### Task description
Below is a listing. Write out exactly its lines between the one holding "The starting Fv, with" and the one holding "Predicted starting complex, target", inclusive.

━━━ Supplied material

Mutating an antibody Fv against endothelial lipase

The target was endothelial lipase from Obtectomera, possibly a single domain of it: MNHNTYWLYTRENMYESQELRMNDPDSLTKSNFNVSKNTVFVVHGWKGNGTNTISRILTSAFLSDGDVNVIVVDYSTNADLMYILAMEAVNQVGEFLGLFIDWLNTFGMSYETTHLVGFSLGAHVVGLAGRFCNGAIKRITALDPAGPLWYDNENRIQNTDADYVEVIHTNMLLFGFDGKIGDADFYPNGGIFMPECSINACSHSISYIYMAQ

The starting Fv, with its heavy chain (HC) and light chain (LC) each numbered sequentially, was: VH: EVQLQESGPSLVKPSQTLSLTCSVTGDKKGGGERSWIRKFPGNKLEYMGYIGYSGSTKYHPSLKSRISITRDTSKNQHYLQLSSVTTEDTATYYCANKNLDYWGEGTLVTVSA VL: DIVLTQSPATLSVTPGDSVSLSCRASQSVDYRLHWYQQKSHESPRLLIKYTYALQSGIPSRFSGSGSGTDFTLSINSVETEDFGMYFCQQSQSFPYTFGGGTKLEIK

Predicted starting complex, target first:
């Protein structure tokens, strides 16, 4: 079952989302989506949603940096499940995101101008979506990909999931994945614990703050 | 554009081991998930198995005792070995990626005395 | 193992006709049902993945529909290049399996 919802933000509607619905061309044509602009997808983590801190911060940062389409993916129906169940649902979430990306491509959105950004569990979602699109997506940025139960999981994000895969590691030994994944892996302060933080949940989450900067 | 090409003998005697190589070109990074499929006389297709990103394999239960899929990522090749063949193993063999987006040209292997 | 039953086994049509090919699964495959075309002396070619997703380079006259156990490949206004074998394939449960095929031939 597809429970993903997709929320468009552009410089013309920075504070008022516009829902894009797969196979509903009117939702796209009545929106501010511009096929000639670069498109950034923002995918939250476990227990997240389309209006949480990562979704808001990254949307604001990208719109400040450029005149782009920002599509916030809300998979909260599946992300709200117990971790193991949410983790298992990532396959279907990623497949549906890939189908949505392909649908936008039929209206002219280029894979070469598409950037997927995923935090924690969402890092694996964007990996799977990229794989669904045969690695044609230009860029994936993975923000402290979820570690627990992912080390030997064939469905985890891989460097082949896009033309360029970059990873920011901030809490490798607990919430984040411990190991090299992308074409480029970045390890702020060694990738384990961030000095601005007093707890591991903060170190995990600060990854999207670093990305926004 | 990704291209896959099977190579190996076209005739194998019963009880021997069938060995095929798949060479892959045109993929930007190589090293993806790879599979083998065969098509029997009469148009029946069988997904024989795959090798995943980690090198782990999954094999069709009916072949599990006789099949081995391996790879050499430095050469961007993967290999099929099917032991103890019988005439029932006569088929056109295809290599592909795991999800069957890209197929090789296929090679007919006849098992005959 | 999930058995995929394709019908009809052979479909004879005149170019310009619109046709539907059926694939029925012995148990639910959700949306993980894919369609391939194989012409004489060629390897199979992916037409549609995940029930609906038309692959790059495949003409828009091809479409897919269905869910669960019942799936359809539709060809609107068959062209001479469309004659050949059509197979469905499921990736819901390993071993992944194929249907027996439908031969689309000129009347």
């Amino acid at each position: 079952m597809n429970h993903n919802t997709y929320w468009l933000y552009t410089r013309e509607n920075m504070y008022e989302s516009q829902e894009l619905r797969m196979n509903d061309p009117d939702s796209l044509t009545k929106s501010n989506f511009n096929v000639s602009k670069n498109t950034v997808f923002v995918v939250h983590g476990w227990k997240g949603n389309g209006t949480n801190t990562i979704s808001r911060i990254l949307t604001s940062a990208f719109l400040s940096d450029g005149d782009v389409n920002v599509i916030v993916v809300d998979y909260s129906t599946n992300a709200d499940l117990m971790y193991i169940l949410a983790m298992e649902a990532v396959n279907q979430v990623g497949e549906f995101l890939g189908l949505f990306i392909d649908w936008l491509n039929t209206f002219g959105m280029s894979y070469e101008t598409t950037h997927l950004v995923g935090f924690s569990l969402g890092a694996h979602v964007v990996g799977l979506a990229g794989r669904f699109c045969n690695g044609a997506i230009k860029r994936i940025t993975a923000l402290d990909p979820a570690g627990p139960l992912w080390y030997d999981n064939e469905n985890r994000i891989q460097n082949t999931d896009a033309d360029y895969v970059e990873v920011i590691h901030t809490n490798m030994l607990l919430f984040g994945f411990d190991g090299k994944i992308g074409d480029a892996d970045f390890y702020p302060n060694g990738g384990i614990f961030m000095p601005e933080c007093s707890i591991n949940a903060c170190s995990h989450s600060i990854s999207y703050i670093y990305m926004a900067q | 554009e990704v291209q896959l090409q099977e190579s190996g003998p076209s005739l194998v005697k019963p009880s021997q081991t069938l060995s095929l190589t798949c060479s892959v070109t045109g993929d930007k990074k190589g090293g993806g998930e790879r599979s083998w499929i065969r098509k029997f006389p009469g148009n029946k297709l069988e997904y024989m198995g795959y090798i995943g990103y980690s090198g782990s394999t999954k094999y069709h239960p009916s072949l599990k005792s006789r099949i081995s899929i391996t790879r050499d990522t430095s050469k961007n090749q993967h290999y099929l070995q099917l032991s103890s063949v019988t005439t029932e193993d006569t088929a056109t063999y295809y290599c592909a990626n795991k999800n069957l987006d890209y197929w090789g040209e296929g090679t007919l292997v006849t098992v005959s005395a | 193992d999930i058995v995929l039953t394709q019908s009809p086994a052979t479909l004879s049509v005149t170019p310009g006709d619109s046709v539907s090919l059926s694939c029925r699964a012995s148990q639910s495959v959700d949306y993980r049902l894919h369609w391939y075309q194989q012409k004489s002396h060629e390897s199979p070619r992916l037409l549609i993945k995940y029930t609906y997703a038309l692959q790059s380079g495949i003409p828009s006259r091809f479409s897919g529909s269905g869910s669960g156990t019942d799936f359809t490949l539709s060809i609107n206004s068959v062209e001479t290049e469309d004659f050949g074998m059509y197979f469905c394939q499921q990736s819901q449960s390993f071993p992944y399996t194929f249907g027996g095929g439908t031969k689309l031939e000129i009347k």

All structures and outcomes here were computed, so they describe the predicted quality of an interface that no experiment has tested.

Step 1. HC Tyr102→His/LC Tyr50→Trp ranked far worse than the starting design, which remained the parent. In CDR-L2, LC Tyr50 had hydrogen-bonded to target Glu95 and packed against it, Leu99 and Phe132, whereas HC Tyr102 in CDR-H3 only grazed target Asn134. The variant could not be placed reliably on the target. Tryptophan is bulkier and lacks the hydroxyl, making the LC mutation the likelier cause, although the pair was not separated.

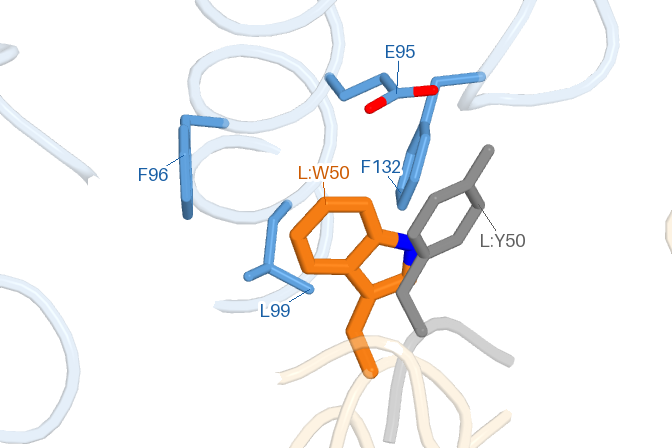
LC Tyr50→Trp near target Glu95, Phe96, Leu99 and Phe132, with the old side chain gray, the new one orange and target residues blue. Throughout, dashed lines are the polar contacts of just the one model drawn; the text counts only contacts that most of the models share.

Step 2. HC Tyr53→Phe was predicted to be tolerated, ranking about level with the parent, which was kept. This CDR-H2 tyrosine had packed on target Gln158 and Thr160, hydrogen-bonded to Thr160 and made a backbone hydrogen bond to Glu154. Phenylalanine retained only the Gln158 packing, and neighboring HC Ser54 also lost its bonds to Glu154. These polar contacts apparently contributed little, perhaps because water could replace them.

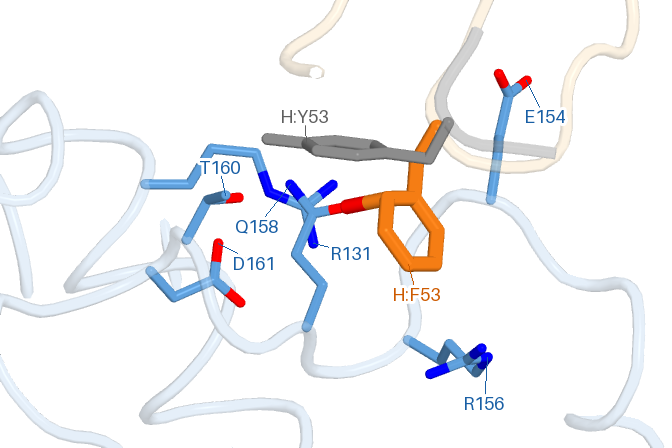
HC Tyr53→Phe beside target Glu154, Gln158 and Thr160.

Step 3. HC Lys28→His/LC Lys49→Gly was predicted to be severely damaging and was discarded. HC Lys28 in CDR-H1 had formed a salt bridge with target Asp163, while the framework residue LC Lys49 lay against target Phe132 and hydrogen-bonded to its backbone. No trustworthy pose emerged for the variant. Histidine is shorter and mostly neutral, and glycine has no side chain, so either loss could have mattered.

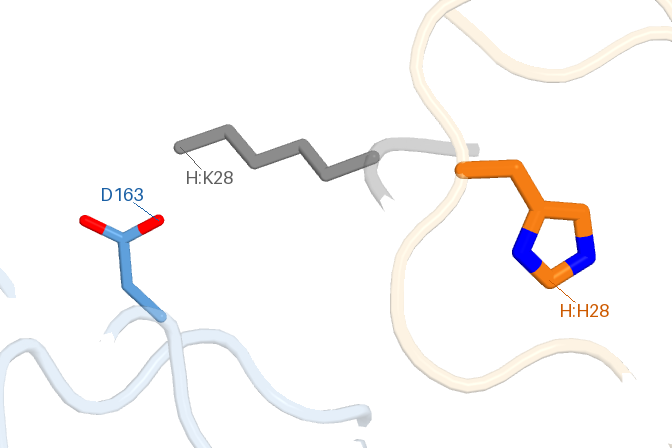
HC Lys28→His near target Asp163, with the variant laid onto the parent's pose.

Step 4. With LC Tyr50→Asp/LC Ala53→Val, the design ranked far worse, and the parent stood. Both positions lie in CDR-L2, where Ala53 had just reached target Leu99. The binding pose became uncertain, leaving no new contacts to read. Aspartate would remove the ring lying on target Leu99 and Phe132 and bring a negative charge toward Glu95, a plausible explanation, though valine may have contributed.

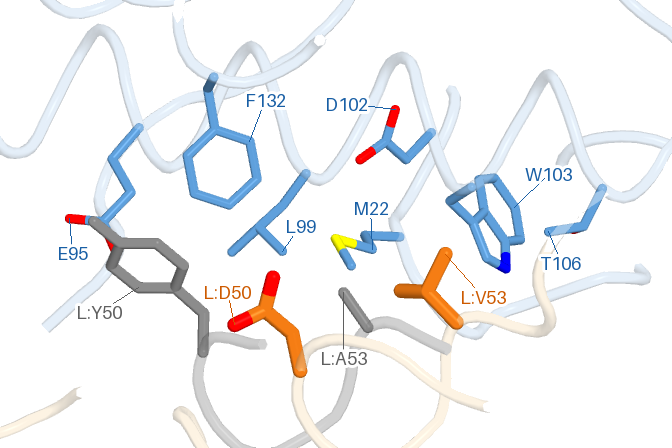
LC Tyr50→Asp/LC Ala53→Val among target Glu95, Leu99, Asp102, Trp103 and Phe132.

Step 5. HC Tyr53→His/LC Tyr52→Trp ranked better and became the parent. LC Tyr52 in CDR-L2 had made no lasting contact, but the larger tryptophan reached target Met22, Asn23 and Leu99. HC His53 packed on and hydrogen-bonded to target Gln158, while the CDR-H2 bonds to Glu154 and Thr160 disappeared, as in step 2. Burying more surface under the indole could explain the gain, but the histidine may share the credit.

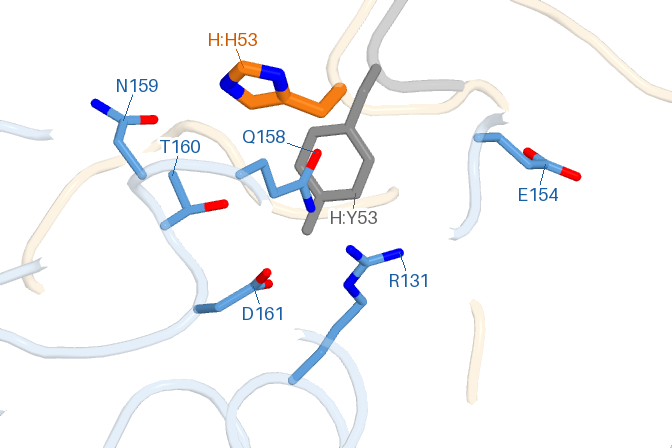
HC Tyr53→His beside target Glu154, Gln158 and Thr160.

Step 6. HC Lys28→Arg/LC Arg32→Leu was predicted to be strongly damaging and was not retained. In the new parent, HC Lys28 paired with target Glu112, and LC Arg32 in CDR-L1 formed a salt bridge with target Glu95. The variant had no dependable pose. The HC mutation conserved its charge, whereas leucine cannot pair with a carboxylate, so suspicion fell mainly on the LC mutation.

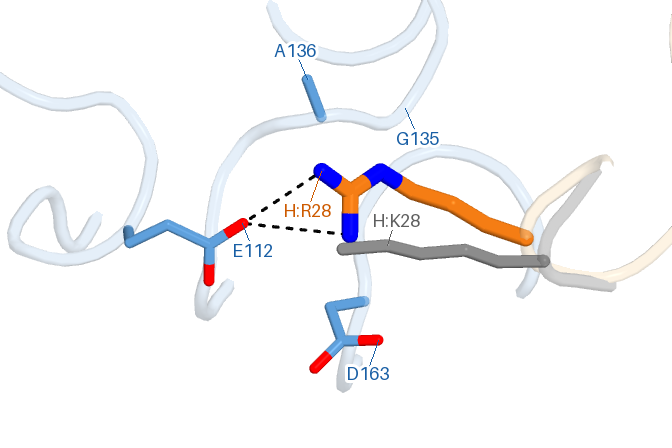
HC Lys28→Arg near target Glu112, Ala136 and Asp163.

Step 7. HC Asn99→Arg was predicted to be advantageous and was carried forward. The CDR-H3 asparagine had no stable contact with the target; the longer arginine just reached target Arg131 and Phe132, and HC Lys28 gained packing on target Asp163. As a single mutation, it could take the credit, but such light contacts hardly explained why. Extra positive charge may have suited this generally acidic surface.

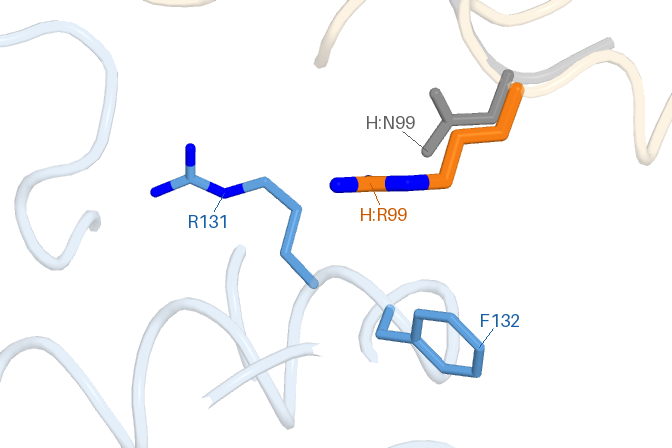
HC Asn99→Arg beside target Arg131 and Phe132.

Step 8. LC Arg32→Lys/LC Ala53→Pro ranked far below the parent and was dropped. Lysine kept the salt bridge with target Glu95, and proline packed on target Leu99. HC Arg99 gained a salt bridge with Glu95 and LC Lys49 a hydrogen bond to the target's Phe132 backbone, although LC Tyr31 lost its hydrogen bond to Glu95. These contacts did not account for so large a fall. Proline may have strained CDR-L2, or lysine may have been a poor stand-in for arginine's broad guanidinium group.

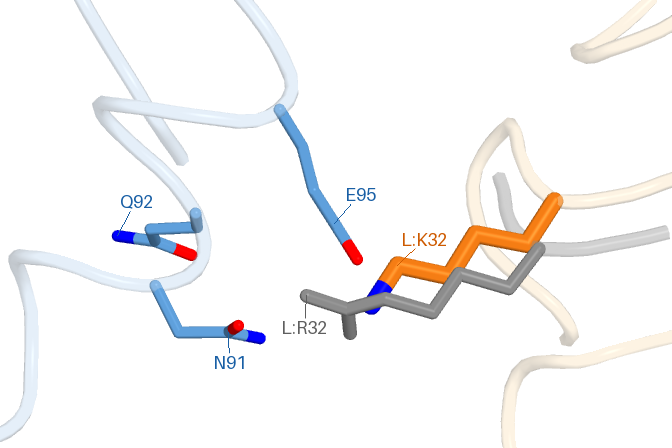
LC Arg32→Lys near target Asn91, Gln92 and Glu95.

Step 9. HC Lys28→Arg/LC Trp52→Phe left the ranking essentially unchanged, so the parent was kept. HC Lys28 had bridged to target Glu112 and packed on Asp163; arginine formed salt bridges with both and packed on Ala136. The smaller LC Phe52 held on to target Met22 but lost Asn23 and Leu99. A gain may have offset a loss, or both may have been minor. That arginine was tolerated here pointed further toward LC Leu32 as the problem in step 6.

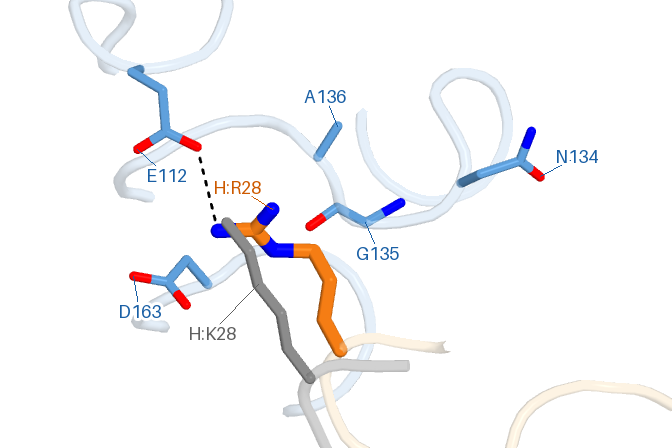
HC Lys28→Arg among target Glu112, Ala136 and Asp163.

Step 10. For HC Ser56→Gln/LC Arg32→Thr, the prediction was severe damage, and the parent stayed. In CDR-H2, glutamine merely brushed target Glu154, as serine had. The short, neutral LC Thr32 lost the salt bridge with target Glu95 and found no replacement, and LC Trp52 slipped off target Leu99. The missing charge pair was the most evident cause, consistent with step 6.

━━━━━━

### Finished task
The starting Fv, with its heavy chain (HC) and light chain (LC) each numbered sequentially, was: VH: EVQLQESGPSLVKPSQTLSLTCSVTGDKKGGGERSWIRKFPGNKLEYMGYIGYSGSTKYHPSLKSRISITRDTSKNQHYLQLSSVTTEDTATYYCANKNLDYWGEGTLVTVSA VL: DIVLTQSPATLSVTPGDSVSLSCRASQSVDYRLHWYQQKSHESPRLLIKYTYALQSGIPSRFSGSGSGTDFTLSINSVETEDFGMYFCQQSQSFPYTFGGGTKLEIK

Predicted starting complex, target first:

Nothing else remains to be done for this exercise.